Nathalie Verdier est entrée en art par la fugue. Native de la Drôme, elle rompt, adolescente, avec un foyer trop conventionnel pour satisfaire sa pulsion créatrice encore mal définie. Elle entraine alors sa fragile silhouette à l’Ecole des Beaux-Arts de Valence, elle y suit des études d’histoire de l’art avec une prédilection pour le dessin et la peinture où elle trouve la promesse de sa meilleure expression ; les doigts graciles et puissants révèlent une précoce virtuosité. Sa période de formation aux « Arts Décos » à Nice, engendre des choix décisifs : presque à contre-courant, repoussant les nouvelles technologies enseignées, crayons et pinceaux seront les armes de sa vie d’artiste.

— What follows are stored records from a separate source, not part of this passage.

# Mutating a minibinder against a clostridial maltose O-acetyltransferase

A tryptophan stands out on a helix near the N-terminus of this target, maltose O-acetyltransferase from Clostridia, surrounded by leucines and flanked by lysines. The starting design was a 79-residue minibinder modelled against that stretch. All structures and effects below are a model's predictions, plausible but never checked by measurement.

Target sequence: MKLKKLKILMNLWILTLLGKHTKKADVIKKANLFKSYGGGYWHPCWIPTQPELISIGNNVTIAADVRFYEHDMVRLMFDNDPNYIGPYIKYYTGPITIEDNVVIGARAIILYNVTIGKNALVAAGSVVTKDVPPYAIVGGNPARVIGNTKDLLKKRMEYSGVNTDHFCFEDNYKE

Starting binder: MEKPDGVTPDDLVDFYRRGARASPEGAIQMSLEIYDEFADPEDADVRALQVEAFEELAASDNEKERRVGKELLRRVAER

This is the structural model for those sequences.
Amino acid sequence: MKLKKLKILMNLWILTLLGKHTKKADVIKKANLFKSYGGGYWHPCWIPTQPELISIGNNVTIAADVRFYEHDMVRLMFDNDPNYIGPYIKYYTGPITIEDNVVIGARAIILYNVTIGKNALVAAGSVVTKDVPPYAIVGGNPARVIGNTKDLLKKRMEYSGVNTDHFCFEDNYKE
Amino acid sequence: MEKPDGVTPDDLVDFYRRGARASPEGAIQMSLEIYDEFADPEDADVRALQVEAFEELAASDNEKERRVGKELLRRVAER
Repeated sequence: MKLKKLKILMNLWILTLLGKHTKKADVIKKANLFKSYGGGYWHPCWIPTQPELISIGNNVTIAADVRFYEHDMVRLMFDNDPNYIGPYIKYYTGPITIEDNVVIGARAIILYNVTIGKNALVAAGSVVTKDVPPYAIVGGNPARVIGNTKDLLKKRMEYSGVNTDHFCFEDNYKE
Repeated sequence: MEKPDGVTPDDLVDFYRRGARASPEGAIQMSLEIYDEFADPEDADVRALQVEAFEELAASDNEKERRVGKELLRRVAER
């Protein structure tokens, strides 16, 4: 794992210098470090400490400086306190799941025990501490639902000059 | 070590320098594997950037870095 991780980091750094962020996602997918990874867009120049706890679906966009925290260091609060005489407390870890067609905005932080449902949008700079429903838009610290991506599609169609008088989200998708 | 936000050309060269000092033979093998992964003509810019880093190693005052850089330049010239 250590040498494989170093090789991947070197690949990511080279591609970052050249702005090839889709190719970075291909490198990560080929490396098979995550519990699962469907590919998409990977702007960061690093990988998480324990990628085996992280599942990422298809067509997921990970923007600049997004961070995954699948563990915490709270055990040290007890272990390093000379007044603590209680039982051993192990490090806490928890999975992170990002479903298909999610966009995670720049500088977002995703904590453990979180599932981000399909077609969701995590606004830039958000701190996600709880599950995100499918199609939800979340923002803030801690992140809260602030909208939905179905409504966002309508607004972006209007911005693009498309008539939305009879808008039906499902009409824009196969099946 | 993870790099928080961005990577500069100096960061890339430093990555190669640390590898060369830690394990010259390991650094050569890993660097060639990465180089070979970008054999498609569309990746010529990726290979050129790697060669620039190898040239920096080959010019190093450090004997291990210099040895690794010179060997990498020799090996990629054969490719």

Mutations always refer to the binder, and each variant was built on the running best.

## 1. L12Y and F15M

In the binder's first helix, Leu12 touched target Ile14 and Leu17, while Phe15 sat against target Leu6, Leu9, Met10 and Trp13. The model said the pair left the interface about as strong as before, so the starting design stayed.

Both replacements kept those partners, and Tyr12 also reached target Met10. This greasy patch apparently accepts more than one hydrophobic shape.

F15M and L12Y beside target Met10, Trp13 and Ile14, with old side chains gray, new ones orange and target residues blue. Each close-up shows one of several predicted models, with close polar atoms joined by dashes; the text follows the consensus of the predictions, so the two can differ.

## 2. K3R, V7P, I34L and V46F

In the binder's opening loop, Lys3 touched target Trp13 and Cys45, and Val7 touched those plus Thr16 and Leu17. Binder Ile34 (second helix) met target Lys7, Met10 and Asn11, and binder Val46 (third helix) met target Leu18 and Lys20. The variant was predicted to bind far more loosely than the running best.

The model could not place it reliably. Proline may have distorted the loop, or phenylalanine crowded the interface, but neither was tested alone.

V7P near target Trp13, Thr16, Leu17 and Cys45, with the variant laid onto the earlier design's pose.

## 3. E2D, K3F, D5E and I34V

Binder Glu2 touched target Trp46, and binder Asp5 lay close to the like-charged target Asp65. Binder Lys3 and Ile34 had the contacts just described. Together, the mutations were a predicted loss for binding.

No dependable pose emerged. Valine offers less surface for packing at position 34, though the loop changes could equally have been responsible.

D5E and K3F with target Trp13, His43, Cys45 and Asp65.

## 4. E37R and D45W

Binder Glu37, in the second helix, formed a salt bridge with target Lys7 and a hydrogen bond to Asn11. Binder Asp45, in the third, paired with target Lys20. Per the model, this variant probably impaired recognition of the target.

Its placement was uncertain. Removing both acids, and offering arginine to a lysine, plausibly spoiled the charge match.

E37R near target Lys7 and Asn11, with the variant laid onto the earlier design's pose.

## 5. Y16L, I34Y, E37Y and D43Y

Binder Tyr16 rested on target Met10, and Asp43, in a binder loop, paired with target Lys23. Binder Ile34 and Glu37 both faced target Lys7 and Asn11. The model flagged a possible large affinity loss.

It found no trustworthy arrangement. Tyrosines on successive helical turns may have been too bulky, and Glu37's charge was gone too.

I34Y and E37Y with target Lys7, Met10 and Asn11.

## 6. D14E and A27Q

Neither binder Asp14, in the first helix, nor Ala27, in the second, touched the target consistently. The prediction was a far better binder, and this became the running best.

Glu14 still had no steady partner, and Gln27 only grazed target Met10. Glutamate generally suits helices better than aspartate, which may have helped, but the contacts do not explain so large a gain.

A profusion, dessins, gravures, collages et peintures, techniques et matériaux donnent forme et substance à ses secrets tourments.

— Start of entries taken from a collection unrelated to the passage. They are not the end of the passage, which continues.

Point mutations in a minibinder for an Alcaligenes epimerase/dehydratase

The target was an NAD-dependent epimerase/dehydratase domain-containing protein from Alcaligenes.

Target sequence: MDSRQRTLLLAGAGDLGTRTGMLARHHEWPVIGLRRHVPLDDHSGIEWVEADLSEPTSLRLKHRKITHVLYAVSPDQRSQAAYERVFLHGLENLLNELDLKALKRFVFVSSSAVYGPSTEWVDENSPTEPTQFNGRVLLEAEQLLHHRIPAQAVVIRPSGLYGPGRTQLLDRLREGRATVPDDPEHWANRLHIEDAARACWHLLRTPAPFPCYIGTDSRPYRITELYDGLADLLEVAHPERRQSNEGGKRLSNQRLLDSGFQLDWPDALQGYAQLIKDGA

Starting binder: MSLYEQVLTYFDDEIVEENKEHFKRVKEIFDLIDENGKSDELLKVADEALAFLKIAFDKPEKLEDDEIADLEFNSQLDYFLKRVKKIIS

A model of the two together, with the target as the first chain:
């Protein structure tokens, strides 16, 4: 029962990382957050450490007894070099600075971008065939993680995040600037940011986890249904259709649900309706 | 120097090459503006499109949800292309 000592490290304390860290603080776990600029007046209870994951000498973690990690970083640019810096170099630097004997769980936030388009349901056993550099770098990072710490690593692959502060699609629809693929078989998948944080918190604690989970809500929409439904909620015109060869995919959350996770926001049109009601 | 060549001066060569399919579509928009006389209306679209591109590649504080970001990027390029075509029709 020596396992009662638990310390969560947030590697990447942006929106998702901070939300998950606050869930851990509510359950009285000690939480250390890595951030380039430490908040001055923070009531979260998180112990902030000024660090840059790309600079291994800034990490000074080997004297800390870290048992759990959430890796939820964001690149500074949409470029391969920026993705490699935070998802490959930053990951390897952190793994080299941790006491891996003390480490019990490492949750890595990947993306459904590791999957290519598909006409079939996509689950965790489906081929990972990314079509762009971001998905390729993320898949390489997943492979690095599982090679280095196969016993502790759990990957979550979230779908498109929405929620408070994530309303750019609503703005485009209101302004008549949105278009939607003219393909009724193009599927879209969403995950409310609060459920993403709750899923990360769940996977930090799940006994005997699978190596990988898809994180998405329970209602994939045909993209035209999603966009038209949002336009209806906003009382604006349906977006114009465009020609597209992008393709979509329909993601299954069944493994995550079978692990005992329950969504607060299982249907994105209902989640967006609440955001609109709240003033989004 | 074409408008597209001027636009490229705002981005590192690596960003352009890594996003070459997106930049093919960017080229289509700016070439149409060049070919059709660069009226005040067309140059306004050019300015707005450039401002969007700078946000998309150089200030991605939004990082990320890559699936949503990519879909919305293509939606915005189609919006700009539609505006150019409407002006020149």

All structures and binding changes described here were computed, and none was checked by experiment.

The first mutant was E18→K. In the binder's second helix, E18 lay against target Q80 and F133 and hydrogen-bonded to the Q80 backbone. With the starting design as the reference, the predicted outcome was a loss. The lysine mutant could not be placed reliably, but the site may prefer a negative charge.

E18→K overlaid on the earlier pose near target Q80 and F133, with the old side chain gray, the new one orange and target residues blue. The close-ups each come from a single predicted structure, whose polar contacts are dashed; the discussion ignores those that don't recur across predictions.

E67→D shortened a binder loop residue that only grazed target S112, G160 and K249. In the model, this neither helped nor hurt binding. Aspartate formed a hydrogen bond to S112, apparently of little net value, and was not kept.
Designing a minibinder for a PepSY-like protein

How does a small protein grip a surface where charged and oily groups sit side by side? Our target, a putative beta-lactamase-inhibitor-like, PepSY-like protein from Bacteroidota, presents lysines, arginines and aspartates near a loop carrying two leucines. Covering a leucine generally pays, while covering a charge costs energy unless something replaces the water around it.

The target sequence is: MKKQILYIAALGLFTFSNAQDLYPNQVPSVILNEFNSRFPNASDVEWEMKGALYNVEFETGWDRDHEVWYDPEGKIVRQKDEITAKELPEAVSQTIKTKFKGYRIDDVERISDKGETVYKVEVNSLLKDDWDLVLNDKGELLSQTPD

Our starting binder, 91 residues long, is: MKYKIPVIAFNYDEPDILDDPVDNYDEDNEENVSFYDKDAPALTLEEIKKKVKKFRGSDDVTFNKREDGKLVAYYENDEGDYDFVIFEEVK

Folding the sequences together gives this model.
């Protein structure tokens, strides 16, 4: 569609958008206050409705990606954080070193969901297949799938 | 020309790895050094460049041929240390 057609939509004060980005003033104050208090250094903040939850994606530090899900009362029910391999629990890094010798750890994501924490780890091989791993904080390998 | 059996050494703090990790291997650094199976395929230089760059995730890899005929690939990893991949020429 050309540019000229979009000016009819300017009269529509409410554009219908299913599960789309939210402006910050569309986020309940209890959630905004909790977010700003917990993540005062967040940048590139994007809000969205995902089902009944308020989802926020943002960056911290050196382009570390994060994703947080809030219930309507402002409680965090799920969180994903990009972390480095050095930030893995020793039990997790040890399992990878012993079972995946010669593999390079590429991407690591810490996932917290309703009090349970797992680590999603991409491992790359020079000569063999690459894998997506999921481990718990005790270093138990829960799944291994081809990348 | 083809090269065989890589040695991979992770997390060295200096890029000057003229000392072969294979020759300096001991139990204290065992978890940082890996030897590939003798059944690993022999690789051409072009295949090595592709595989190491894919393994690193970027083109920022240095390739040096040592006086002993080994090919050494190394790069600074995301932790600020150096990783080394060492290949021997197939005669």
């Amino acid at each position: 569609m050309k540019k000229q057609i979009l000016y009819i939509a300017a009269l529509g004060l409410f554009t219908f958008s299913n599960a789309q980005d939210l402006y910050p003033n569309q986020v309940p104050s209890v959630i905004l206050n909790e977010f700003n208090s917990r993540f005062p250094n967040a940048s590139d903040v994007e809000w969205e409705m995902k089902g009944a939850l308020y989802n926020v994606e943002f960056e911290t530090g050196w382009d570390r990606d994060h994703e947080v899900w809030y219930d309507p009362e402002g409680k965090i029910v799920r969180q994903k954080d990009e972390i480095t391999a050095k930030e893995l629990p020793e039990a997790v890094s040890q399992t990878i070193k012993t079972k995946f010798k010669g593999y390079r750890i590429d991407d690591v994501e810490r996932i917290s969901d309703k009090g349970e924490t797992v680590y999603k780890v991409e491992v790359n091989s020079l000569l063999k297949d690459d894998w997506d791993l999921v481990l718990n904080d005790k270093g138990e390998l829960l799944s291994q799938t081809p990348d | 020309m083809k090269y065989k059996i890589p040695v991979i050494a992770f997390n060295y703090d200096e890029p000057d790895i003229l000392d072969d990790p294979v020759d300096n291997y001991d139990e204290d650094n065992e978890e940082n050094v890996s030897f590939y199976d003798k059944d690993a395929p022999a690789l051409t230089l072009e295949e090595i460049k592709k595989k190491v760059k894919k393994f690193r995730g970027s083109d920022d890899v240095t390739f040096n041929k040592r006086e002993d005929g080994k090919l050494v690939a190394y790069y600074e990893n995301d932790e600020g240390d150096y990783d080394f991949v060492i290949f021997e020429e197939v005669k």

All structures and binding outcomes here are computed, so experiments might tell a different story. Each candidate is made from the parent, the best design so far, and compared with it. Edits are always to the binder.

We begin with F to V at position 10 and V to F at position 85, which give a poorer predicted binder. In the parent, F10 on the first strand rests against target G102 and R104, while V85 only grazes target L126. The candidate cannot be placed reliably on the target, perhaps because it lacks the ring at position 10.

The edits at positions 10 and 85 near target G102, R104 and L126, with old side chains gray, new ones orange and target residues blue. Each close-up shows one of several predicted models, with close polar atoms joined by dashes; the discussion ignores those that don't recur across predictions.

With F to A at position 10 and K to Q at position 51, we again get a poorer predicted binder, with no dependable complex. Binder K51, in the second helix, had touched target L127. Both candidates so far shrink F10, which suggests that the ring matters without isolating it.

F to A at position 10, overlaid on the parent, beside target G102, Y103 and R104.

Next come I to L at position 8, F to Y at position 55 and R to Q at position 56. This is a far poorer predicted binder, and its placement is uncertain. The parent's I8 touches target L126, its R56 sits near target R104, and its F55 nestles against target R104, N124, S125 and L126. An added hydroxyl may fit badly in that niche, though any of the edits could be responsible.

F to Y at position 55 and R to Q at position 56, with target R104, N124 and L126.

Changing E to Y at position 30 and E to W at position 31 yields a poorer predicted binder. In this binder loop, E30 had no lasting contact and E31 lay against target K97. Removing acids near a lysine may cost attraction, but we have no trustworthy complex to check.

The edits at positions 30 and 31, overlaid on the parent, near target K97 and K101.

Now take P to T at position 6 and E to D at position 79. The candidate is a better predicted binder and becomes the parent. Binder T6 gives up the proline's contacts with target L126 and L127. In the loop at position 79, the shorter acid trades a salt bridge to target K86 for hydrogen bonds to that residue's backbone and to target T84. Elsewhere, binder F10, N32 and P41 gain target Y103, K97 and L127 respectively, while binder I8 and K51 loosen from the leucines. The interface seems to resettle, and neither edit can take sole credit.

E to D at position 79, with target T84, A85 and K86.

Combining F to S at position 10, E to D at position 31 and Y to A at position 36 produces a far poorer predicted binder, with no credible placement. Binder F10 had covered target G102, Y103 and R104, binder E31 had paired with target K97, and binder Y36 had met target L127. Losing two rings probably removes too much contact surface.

A la fin de ses études, Nathalie assiste Pierre Chave à son atelier de Vence ; c’est là que les artistes familiers de la région font réaliser la transposition lithographique de leurs oeuvres, Théo Tobiasse, Hans Hartung… Amoureuse du métier, elle y acquiert un savoir-faire exceptionnel, expérimentant au quotidien la couleur comme matière, la pierre noire, le passage des encres, papiers chiffon et plaques lithographiques.
Coup de coeur avec la vieille ville niçoise où elle établit son propre atelier.
L’OEUVRE
Généralement les premiers dessins sur papier réalisés vers la fin des années 80, privilégient le noir, fusain, pierre noire, encore de Chine ; il y transparaît l’influence des maîtres, Max Ernst, Pierre Alechinsky… la couleur s’en mêle parfois, sanguine.
Aux confins de l’écriture calligraphique, arabesques, signes, « allures de corps, interviennent au centre du tableau, déposés là au rythme d’une gestuelle parfaitement orchestrée. Formes en mouvement, émanations de musique d’opéra – la musique classique préside depuis toujours à la réalisation du tableau – ces presque figures sont mues par une mystérieuse chorégraphie. Engendrées au sein des émotions, elles surgissent avec superbe, souvent solitaires, deas ex machina, derviches tourneurs, tragiques héroïnes antiques ou bien encore fantôùes, réminiscences… constituées en foules, c’est toute une armée en marche. Leurs contours sombres vibrent en raisonance avec le blanc du tableau dont l’espace, encore silencieux, deviendra quelques années plus tard le théâtre de mille citations ; leur variations, allegro, fortissimo, révèlent les atermoiements complexes de l’âme.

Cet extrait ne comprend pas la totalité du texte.